Probably part of the reason I had become so interested in getting high was that Ultram was actually a heavy-duty synthetic opiate. A few months later, Louie consulted the
Physicians Desk Reference
and read that under no circumstances should Ultram be administered to ex–heroin addicts, because it induces a craving for opiates. I guess that idiot doctor in New Zealand didn’t read his copy.
Claire and I got to the room and started smoking and smoking and drinking and drinking and, for the first time, saw each other in our getting-high mode, with all the quirky drugisms that go along with that. About five in the morning, we ran out of coke. We were both too annihilated to go back out on the streets, so I came up with a genius idea. I took out the Yellow Pages and called an escort service, knowing that the majority of those girls had drug connections. I’d pay one for her time, which would be spent in the pursuit of drugs. For once, Claire was easygoing about my talking to another woman. The girl went off to Berkeley, and it seemed like it took her forever, but she came back with twenty Valiums, some coke, some crystal methadrine, but no heroin. We did the coke and then took the Valiums and finally crashed.
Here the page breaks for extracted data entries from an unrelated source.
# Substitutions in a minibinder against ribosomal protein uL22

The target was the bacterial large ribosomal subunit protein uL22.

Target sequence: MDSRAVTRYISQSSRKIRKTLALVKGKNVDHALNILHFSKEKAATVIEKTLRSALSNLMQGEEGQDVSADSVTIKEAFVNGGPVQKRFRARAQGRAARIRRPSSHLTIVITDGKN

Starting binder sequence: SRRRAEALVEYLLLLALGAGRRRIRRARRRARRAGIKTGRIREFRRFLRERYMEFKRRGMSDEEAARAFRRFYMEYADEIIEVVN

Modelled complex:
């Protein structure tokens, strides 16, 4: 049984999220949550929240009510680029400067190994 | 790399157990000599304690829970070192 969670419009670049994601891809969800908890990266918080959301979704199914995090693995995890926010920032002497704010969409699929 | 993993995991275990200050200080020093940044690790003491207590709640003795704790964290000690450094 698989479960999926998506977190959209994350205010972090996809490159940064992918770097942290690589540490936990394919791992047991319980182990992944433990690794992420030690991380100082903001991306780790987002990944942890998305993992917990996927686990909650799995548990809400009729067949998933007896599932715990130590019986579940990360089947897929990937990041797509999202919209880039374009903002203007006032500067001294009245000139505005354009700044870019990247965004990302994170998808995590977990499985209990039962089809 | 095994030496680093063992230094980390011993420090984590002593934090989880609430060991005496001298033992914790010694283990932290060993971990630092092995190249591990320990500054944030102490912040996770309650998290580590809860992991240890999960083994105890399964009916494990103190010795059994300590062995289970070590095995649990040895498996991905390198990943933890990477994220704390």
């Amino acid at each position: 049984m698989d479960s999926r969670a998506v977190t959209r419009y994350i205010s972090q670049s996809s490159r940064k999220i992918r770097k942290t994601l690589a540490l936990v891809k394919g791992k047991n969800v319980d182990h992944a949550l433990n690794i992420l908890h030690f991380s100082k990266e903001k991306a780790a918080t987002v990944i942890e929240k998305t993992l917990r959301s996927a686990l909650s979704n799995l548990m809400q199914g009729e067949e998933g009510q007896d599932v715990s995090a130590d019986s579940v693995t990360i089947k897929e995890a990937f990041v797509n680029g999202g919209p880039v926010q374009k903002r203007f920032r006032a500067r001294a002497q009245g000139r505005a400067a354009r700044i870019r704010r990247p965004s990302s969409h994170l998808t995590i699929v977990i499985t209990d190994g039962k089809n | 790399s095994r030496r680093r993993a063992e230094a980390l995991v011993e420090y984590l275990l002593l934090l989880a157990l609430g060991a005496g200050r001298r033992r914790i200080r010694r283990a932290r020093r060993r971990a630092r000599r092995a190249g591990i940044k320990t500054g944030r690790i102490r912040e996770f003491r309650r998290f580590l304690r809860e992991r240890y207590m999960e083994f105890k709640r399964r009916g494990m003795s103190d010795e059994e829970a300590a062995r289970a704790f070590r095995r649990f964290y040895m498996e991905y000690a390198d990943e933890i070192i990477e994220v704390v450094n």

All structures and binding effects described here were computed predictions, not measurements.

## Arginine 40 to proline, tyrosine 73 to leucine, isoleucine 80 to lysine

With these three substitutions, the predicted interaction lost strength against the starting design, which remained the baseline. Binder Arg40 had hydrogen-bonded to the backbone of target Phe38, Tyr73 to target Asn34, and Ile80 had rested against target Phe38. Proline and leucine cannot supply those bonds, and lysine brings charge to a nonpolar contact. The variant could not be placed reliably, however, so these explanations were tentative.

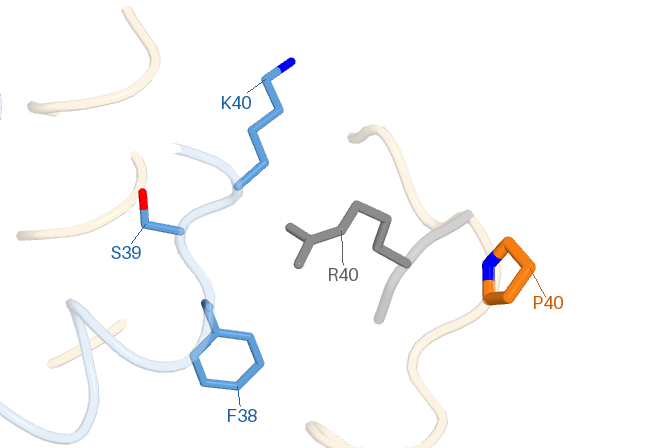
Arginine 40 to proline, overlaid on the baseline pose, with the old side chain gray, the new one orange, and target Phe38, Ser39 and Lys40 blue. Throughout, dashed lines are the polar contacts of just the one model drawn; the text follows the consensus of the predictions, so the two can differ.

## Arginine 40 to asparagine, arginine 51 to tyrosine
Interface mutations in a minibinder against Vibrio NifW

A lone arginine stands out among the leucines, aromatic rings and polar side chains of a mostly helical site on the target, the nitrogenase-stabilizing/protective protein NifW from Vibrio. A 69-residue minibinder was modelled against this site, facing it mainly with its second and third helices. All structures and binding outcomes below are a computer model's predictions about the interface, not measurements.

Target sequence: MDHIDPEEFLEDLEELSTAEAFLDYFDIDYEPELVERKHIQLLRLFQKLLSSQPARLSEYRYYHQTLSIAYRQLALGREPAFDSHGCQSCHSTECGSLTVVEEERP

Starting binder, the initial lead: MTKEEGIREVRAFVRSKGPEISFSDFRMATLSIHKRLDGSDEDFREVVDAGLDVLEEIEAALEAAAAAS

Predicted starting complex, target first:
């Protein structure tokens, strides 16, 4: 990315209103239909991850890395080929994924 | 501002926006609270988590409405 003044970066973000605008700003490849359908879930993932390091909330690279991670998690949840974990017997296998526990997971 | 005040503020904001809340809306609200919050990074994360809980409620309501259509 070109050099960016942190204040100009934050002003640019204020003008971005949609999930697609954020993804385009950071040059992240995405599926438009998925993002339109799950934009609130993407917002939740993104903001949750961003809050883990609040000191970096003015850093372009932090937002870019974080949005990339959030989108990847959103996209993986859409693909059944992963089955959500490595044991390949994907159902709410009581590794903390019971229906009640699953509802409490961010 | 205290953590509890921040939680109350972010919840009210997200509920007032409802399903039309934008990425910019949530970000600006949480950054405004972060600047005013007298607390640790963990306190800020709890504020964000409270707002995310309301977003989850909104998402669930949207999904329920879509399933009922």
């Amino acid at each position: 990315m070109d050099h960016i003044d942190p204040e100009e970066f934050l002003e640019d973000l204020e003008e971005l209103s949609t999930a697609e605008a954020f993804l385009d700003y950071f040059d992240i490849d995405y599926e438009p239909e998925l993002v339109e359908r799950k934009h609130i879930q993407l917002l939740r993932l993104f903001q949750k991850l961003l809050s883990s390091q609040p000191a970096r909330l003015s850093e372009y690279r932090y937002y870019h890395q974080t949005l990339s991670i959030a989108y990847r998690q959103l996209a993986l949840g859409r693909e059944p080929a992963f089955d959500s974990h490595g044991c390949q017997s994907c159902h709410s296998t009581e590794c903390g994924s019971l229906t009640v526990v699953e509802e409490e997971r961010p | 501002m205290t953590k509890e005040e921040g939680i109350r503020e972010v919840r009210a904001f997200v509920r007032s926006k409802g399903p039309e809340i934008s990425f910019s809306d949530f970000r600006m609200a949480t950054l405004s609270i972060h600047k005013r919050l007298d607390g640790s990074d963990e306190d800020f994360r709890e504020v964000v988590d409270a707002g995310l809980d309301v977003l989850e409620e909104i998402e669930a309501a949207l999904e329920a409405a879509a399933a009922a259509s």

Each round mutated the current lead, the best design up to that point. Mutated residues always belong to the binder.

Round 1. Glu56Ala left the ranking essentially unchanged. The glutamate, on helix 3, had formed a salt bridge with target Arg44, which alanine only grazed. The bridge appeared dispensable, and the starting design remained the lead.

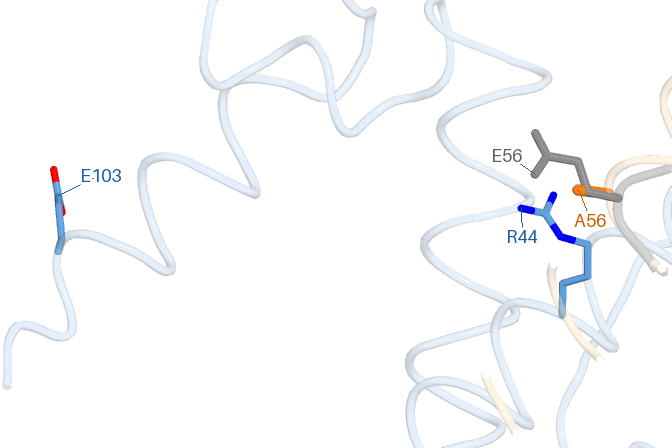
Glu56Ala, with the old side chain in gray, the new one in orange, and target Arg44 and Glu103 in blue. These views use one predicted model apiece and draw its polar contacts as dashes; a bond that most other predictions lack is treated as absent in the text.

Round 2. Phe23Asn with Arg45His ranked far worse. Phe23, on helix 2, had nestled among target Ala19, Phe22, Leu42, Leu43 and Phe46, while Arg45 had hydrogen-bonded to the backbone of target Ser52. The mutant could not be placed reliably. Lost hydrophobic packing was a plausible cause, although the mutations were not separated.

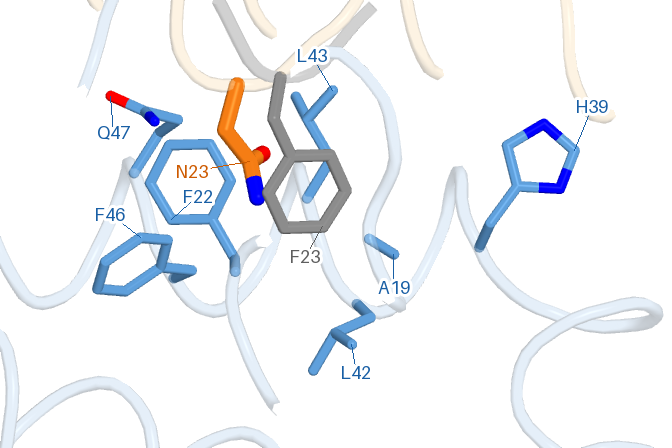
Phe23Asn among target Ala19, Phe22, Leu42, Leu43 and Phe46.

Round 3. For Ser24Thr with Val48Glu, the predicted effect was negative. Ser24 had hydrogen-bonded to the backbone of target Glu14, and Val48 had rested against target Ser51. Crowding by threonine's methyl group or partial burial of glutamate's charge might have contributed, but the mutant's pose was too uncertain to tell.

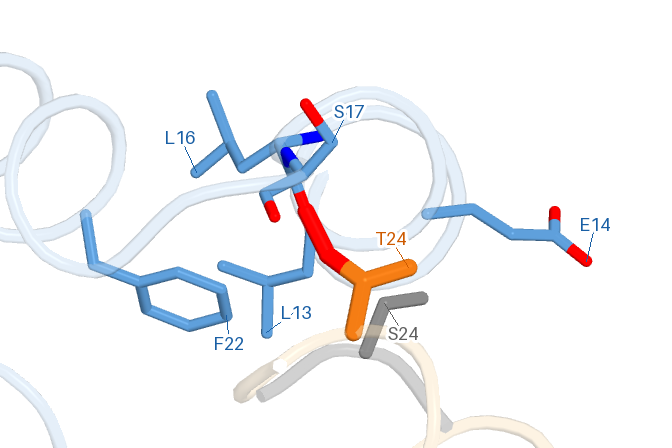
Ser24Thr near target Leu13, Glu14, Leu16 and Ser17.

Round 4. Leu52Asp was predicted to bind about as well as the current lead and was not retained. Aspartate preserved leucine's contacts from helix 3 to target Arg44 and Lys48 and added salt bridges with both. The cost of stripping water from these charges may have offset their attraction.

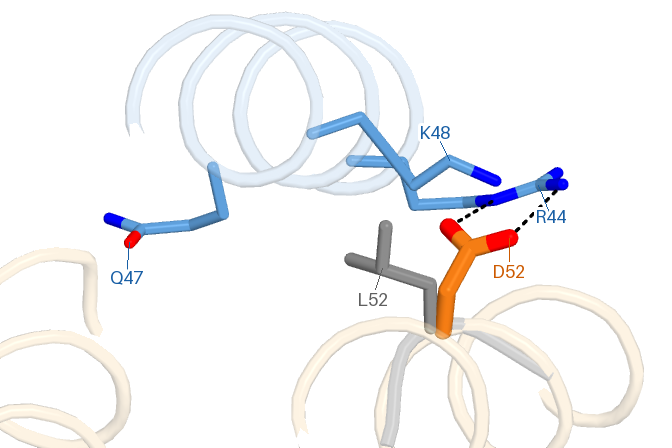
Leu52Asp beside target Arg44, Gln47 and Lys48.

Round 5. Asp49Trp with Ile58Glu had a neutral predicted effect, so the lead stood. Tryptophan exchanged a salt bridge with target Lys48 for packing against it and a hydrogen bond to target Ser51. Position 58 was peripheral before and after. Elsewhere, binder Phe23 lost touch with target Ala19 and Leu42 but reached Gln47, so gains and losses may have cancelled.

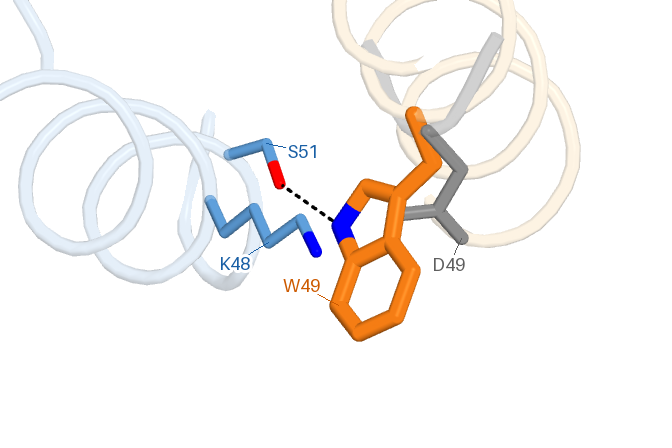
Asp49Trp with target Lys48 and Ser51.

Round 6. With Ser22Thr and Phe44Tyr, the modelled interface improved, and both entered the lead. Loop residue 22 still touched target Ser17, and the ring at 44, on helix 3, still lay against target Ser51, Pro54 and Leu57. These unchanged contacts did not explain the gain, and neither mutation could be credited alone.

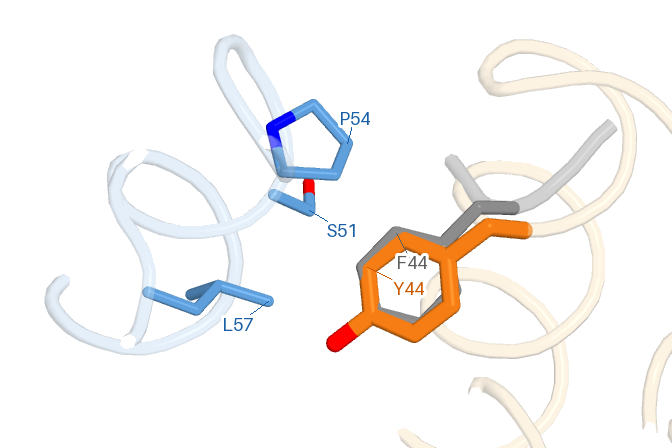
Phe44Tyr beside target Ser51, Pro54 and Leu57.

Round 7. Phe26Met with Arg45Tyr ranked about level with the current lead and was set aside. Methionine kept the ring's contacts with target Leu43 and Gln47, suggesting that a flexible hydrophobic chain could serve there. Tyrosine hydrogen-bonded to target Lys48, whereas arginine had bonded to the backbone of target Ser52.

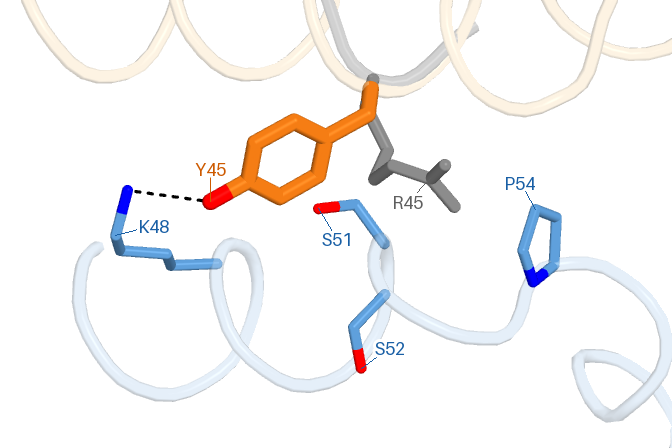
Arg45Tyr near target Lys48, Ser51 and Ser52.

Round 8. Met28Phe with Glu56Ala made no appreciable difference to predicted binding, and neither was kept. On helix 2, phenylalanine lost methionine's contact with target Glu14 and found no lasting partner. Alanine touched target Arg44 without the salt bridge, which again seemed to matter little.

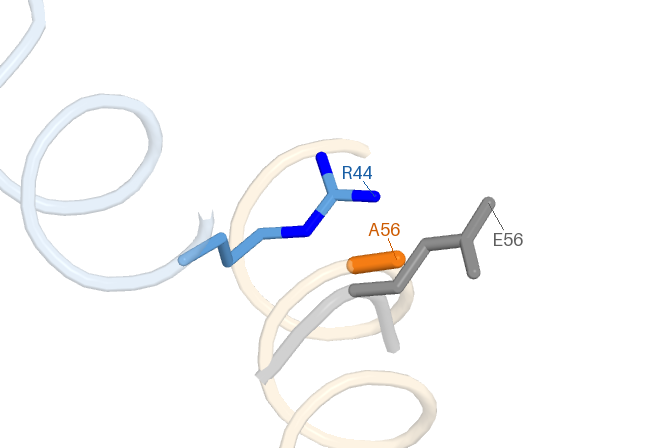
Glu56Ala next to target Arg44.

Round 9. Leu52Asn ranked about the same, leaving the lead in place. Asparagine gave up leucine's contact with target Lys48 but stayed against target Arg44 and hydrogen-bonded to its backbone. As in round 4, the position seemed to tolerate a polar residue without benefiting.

Because we were in this together, it wasn’t as horrible a wake-up as I’d had in the past. We were both feeling a little shaky, lying in bed, wondering, “What were we thinking? That was a really bad idea.” So we ate and drank something, watched a movie in bed, and tried to forget about it. But then that voice came over us. “Hey, you’ve already fucked up. Ain’t no sense stopping now.” I went out and got some syringes, and we shot the speed. Of course, that wasn’t enough, so Claire scoured the streets and found a one-eyed taxi driver who sold her some smack. How horrible was that to let my girlfriend go out into the streets of San Francisco to find stuff?